▸ **Task details**:
Beginning with the line containing "The binder with" and going on through the line containing "Asn32→Met beside target Leu2.", the lines below are to be returned exactly, pictures excluded and nothing added.

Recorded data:
++++++

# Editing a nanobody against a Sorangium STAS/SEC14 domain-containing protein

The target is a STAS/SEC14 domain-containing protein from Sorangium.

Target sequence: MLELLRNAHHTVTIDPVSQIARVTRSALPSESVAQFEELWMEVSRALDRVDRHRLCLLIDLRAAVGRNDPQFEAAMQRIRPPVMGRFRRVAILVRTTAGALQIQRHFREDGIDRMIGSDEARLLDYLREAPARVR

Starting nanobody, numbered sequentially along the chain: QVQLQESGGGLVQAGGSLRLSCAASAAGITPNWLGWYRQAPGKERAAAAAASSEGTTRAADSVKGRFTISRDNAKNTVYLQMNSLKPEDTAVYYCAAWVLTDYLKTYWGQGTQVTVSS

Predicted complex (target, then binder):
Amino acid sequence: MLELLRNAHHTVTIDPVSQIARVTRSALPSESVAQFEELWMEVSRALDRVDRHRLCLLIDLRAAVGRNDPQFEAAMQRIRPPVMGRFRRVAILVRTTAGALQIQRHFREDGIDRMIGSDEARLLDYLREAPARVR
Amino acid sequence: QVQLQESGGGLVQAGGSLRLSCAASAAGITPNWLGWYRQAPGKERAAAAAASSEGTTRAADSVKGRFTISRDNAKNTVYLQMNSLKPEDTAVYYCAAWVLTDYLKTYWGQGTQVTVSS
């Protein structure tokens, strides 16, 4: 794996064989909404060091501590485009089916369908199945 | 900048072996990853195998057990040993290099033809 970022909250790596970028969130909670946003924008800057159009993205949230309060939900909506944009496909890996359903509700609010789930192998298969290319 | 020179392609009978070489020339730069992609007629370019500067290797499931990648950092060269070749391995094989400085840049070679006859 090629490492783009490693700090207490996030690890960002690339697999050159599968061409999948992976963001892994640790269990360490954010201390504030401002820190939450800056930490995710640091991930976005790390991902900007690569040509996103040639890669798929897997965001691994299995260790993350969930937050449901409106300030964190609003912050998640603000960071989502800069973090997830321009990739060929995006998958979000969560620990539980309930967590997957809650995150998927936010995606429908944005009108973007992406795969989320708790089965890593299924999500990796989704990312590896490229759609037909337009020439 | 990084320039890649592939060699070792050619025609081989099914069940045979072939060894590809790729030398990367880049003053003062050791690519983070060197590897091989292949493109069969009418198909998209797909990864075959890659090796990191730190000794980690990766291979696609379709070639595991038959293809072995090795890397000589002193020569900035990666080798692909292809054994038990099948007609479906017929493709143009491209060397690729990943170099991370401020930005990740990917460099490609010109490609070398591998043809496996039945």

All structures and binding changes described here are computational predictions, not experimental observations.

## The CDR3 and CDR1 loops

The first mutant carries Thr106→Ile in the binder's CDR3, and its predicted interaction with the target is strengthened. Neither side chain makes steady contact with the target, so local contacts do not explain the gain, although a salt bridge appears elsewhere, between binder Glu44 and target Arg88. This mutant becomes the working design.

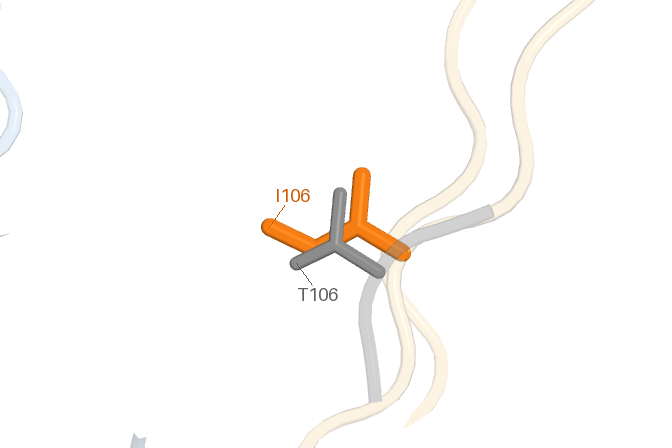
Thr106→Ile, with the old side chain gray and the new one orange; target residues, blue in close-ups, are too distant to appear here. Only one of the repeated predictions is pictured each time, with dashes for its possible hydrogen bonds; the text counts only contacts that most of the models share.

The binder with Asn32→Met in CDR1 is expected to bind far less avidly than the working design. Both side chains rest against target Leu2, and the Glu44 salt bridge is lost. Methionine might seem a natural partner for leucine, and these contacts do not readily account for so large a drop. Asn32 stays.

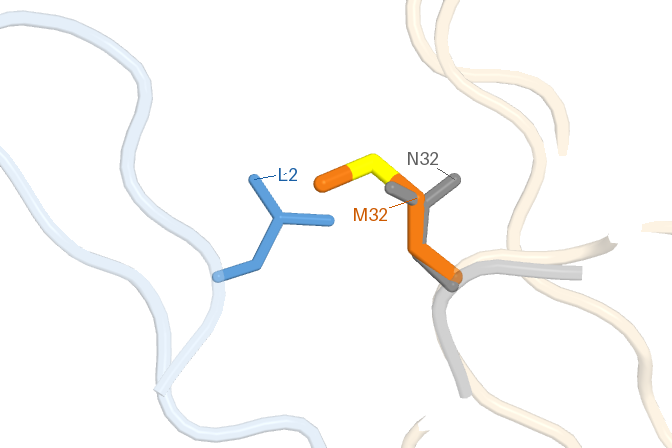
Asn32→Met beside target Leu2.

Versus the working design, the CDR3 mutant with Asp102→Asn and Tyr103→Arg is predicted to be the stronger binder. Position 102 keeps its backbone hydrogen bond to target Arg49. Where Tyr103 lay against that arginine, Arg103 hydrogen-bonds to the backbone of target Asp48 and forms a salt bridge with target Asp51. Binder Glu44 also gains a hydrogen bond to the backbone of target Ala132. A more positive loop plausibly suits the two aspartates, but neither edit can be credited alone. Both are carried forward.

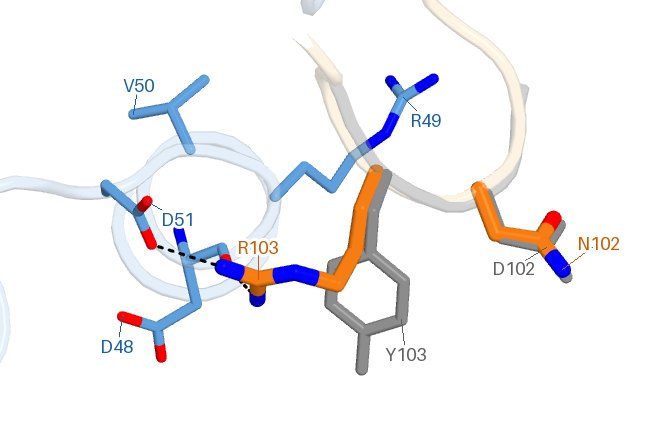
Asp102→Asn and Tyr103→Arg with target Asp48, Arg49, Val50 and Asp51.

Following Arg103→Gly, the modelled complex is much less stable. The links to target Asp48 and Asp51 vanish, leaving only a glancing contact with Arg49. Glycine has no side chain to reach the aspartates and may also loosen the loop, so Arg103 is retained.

++++++

▸ **Expected answer**:
The binder with Asn32→Met in CDR1 is expected to bind far less avidly than the working design. Both side chains rest against target Leu2, and the Glu44 salt bridge is lost. Methionine might seem a natural partner for leucine, and these contacts do not readily account for so large a drop. Asn32 stays.

Asn32→Met beside target Leu2.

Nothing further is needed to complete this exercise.